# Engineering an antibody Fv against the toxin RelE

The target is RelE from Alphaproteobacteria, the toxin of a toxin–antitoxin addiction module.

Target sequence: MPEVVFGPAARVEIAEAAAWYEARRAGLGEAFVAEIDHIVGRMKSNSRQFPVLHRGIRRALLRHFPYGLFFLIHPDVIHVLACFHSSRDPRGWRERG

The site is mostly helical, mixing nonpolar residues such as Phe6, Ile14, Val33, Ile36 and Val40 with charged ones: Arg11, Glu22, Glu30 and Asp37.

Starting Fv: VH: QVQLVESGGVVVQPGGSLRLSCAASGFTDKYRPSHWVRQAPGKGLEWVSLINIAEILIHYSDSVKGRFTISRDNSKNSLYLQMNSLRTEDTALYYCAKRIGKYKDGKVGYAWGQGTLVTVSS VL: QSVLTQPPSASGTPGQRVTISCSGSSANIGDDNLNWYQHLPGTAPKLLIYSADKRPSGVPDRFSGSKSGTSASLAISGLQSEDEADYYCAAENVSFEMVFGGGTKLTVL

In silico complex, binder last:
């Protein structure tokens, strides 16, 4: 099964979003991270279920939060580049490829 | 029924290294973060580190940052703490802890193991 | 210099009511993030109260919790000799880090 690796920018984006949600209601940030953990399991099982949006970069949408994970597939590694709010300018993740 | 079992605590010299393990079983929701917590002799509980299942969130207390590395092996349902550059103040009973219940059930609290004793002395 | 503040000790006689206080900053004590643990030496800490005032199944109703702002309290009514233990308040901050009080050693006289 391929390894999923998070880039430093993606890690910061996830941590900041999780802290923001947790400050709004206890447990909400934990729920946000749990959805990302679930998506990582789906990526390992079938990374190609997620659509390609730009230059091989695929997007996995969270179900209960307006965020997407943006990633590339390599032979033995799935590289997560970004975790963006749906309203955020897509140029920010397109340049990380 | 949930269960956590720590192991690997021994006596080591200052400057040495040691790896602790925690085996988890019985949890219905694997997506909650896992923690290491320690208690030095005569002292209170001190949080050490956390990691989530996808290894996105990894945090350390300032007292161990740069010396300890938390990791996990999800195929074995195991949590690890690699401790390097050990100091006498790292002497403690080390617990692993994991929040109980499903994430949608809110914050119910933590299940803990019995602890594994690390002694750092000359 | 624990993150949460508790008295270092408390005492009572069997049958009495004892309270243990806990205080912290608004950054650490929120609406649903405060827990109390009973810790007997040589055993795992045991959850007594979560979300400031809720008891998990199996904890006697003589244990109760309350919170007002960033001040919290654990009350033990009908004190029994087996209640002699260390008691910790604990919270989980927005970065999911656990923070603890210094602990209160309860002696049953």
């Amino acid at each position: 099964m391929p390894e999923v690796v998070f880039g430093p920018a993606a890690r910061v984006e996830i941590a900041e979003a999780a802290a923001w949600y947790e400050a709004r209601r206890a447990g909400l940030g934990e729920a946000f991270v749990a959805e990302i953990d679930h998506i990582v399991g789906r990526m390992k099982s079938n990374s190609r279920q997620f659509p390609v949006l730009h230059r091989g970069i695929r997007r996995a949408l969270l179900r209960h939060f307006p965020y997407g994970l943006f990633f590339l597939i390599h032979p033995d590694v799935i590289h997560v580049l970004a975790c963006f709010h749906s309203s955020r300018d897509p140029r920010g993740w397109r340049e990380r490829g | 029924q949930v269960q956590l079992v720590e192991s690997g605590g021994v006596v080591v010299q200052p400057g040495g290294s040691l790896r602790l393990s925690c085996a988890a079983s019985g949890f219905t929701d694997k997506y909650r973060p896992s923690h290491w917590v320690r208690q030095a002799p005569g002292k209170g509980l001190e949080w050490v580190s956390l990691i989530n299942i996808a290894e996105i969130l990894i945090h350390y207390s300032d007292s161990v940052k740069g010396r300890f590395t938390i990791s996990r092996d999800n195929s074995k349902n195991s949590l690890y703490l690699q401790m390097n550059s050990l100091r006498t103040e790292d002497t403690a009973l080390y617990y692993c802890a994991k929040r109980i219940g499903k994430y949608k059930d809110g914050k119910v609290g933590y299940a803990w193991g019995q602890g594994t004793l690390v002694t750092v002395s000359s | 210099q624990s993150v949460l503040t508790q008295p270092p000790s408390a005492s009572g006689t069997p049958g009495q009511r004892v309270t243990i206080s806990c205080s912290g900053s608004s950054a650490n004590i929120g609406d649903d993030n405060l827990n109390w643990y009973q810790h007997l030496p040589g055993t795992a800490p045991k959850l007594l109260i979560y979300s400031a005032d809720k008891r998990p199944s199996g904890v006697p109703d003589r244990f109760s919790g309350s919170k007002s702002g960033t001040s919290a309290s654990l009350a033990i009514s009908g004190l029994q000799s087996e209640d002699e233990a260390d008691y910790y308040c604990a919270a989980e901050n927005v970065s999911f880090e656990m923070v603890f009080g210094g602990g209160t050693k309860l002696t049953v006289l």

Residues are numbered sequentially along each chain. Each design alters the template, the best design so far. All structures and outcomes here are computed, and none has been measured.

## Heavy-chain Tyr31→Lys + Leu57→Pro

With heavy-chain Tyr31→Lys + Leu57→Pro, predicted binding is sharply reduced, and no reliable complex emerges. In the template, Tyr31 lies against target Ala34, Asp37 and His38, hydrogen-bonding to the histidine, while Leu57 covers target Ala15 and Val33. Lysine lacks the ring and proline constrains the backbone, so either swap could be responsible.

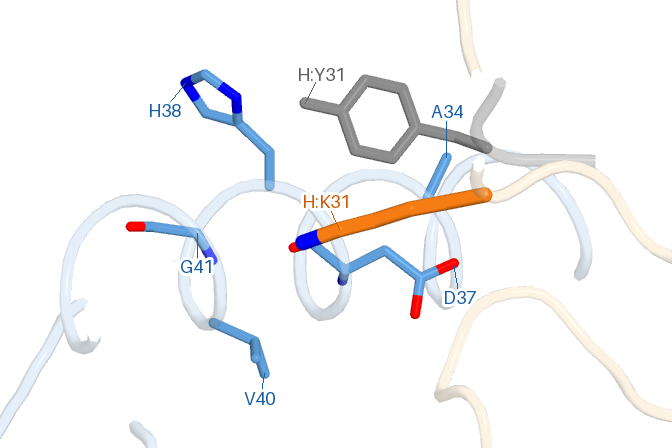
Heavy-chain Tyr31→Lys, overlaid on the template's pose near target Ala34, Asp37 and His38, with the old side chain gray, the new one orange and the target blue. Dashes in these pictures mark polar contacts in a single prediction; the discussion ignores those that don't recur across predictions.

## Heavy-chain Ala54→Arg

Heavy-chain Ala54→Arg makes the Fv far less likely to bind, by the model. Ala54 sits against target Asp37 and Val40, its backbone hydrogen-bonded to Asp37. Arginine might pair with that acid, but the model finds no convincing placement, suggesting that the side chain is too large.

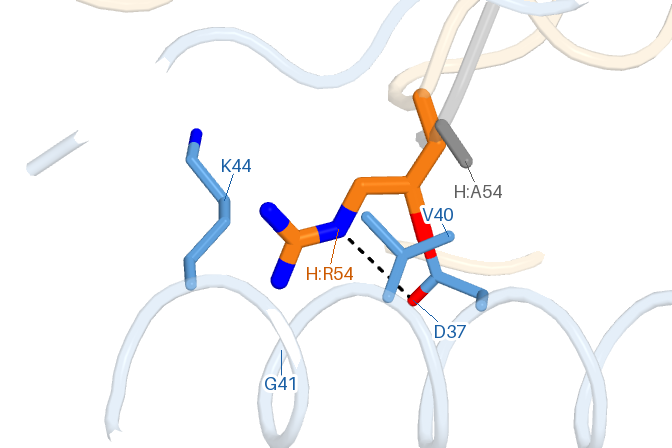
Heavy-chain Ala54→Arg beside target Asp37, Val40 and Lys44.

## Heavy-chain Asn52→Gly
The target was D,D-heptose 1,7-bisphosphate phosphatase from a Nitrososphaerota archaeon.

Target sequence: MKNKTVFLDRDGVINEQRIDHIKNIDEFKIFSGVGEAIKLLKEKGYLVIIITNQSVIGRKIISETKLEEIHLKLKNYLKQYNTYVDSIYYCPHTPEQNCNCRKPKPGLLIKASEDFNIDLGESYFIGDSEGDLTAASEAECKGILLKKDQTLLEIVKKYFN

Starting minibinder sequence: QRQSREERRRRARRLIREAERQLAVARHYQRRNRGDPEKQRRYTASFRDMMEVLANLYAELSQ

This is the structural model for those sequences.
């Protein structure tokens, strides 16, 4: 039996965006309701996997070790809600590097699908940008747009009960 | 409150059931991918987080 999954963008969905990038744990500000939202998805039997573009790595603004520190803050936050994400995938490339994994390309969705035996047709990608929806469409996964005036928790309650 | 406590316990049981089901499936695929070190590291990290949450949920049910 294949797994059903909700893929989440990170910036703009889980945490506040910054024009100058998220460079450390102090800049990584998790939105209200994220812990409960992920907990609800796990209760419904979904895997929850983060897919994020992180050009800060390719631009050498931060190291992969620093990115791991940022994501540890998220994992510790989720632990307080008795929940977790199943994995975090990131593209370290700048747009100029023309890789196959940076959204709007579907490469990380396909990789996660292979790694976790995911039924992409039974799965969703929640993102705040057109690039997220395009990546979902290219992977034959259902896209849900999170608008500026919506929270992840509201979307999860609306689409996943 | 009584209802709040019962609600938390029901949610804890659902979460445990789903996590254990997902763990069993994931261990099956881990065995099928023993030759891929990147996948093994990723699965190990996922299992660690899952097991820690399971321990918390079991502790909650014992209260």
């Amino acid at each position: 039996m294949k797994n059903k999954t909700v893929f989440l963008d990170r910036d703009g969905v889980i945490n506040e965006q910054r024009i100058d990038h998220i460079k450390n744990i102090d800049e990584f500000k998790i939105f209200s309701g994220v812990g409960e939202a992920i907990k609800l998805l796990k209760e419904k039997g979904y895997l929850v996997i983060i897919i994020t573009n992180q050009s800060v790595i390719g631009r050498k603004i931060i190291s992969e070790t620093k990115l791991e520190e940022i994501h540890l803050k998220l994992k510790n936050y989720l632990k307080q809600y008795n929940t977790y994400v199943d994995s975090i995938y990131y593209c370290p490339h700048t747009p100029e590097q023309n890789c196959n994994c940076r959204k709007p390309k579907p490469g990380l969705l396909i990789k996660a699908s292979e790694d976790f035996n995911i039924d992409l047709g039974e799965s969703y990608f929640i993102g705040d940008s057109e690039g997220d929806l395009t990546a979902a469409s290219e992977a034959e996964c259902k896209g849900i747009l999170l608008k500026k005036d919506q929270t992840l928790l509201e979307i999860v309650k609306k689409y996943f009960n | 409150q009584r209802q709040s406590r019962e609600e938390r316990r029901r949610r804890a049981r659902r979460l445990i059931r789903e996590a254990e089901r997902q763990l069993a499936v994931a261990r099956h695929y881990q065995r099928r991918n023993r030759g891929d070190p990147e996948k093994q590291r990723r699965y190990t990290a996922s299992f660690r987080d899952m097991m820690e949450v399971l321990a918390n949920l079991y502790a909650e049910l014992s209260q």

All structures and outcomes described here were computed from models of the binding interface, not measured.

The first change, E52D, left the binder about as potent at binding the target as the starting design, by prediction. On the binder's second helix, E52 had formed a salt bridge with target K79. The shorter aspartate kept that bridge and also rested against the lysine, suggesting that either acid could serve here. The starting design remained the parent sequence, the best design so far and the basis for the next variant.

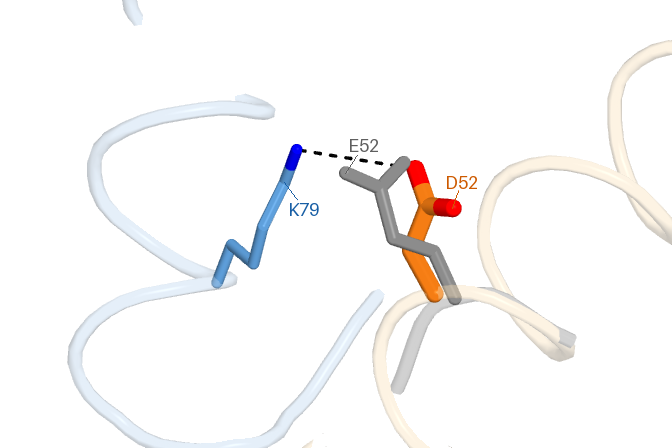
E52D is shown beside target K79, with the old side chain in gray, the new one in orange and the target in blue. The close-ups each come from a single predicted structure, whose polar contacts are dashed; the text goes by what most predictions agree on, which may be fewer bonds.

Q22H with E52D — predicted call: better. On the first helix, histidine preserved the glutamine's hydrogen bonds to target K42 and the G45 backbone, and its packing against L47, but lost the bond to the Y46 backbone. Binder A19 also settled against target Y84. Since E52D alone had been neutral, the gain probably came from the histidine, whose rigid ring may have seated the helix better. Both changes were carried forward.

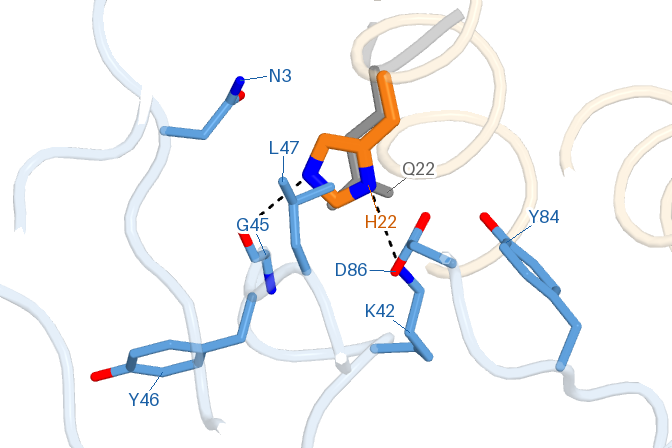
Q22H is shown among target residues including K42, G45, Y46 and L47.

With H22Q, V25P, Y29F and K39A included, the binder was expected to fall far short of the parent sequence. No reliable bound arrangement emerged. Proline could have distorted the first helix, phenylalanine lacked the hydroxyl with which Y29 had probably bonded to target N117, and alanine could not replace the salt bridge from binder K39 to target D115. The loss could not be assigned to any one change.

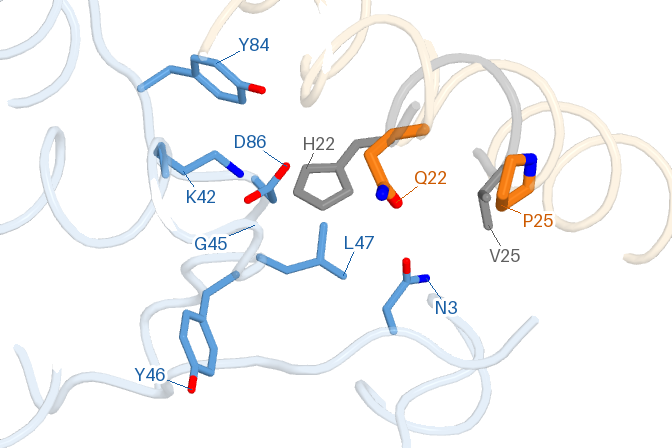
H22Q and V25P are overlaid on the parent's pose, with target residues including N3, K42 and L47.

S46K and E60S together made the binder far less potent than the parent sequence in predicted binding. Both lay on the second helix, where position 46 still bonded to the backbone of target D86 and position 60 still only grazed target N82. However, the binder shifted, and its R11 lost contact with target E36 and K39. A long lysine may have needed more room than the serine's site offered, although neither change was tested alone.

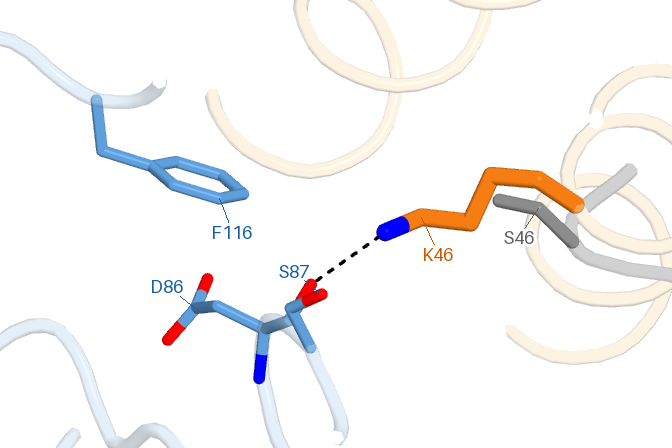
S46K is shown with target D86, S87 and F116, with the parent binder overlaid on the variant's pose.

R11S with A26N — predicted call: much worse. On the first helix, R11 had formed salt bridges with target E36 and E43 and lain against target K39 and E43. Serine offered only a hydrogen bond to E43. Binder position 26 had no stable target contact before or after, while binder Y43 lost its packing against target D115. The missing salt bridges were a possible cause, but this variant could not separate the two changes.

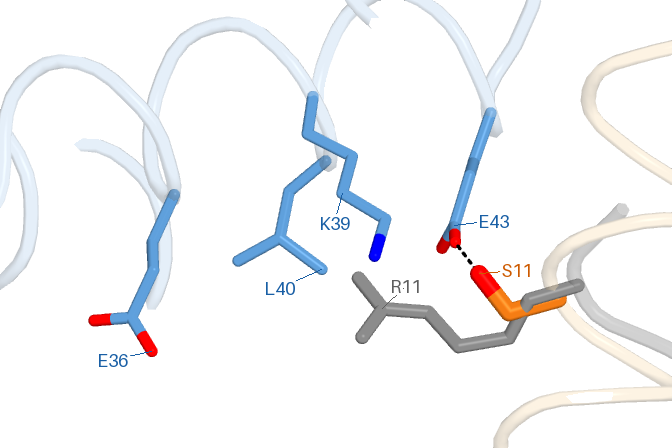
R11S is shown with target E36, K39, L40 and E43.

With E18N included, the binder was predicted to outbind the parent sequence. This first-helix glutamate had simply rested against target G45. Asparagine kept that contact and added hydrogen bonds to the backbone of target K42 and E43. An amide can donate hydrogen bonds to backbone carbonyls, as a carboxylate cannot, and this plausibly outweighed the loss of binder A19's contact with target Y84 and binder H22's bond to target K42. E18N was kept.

■ YOUR TASK:
What do the entries above read from the line containing "H22Q and V25P" through the line containing "S46K is shown"? Output those lines exactly, both ends included, with the pictures left out.

■ SOLVED EXERCISE:
H22Q and V25P are overlaid on the parent's pose, with target residues including N3, K42 and L47.

S46K and E60S together made the binder far less potent than the parent sequence in predicted binding. Both lay on the second helix, where position 46 still bonded to the backbone of target D86 and position 60 still only grazed target N82. However, the binder shifted, and its R11 lost contact with target E36 and K39. A long lysine may have needed more room than the serine's site offered, although neither change was tested alone.

S46K is shown with target D86, S87 and F116, with the parent binder overlaid on the variant's pose.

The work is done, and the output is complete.